Plan a balanced vegetarian diet



The step taken when choosing to become a vegetarian is very important. Since the first meals that are made by giving up meat and fish, it is important to go and fill the "void" left by these foods with others that are well suited to our needs.

Every self-respecting balanced vegetarian diet is studied on the person and tends to avoid harmful deficiencies for the body.

To this end, it is very useful to inquire about the properties of those vegetarian foods that may not even have been considered, like various seeds, soy derivatives, legumes, vegetables, wild plants and cereals, in order to compose and take a healthy and balanced vegetarian diet.

Often, for this purpose, readings and books on vegetarianism are useful, but also websites and blogs that can talk about what it really means to be a vegetarian .

A balanced vegetarian diet: what to check?

It is now known that a well-balanced vegetarian diet gives the body longevity, balance and health. The question that arises is, once we become vegetarians, how do we understand if we are feeding properly?

First of all it is important to have blood tests that always check the body values, at least once a year.
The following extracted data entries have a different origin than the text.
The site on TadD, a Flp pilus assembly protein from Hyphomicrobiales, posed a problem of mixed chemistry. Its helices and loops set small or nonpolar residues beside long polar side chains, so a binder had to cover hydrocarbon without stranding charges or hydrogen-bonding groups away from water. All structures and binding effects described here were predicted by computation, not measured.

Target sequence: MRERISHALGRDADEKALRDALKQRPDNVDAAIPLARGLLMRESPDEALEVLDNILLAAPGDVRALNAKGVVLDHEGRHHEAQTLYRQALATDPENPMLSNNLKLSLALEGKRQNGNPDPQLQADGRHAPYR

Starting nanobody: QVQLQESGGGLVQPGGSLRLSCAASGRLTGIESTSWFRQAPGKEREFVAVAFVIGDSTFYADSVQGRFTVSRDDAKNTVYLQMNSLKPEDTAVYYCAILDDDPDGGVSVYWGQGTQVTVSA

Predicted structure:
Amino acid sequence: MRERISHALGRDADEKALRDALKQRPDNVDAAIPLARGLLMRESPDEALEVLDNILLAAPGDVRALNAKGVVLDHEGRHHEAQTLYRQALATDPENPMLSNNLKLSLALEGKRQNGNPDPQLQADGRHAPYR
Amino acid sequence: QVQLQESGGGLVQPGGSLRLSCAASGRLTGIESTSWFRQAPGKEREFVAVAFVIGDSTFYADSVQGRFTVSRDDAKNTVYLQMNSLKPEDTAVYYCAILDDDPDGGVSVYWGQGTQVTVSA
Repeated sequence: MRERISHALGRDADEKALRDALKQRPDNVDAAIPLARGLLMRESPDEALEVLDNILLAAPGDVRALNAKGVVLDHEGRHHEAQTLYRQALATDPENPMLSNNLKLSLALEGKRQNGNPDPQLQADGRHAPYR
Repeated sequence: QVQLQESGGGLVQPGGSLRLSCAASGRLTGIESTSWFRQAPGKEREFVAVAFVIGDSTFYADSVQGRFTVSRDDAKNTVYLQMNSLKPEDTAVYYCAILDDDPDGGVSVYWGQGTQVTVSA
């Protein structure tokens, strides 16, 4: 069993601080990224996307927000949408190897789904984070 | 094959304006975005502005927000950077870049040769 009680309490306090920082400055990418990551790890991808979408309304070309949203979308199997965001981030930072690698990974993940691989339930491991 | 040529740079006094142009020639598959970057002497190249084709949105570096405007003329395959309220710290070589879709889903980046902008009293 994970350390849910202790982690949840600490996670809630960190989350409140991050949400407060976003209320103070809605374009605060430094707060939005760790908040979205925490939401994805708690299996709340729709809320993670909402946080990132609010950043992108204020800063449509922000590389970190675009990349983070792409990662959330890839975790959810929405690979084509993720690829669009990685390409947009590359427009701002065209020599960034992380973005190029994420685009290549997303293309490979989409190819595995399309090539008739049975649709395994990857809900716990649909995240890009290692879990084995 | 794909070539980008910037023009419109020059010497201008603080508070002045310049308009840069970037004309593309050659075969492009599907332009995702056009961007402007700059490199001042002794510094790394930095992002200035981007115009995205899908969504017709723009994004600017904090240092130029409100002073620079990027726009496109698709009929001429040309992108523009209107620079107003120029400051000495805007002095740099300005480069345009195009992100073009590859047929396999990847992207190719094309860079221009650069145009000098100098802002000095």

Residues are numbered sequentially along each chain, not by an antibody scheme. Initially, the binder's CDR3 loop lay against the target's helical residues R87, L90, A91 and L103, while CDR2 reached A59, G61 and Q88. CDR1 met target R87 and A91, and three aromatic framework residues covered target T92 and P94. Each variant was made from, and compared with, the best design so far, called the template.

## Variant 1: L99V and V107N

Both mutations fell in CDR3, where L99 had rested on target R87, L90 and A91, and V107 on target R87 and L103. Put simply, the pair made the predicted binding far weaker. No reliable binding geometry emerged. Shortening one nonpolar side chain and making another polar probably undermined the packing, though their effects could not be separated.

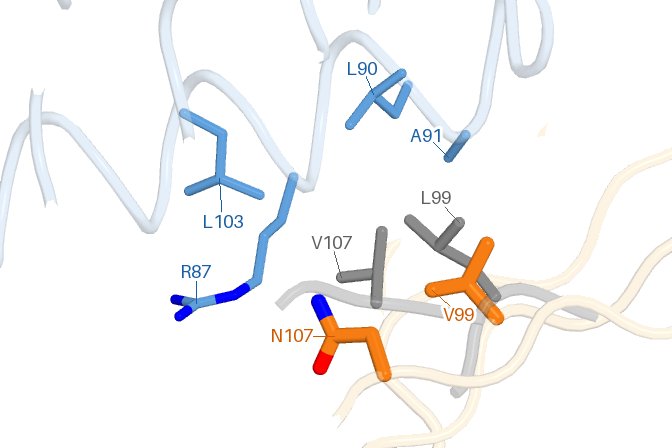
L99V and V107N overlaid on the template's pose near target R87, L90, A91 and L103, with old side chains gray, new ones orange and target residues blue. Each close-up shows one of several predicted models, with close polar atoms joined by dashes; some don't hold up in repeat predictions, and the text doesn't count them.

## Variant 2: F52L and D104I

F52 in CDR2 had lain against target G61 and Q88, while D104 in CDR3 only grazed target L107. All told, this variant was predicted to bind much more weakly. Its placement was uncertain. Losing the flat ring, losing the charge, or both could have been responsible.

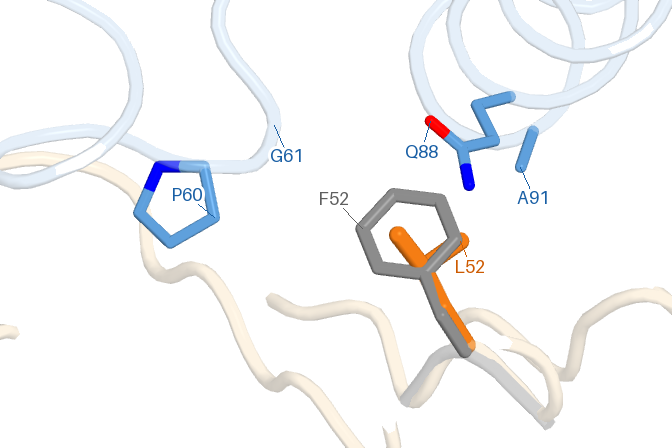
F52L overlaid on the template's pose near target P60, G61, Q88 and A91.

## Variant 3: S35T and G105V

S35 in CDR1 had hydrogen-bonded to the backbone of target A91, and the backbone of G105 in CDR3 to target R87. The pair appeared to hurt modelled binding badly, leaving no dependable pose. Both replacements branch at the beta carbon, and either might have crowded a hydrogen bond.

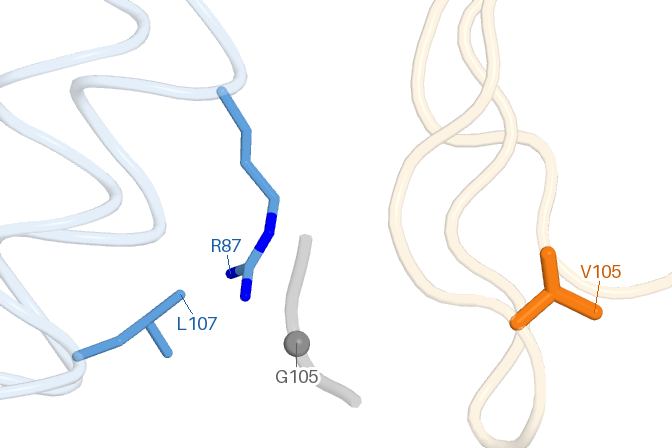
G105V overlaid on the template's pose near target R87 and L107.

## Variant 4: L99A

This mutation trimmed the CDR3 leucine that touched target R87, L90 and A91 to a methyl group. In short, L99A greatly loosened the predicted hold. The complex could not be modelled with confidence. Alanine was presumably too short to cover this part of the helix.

Sometimes it happens that we see shortcomings, especially in the early days when we follow a vegetarian diet, specifically with regard to vitamin B12 .

No fear. To plan a balanced vegetarian diet, you can take supplements based on cobalamin, or cyanocobalamin, true vitamin B12, for a certain period. Then our body will learn by itself to regulate itself. Serious cases of vitamin B12 deficiency are very rare, even in long-term vegans.

A balanced vegetarian diet: what do you expect?

Assuming the vegetarian diet over a period of one week, in order to be balanced, it will have to provide for a correct balance of proteins, carbohydrates, vitamins (especially vitamin B12 and vitamin C) and minerals (iron).

In addition to fruits and vegetables to be taken daily, it is important to consider and never be missed: an adequate daily dose of seeds and nuts (walnuts, almonds, pistachios, pine nuts, peanuts) daily of plant or animal milk (goat's milk or cow), yogurt, about three times a week soy and derivatives (seitan, tofu, tempeh), legumes and cereals, preferably whole, every day, once or twice a week the eggs, two or three times the cheese .

It is important to never miss cereal in the form of flakes in the morning, better if supplemented with vitamin B12. Honey and brewer's yeast are also excellent sources of important nutrients.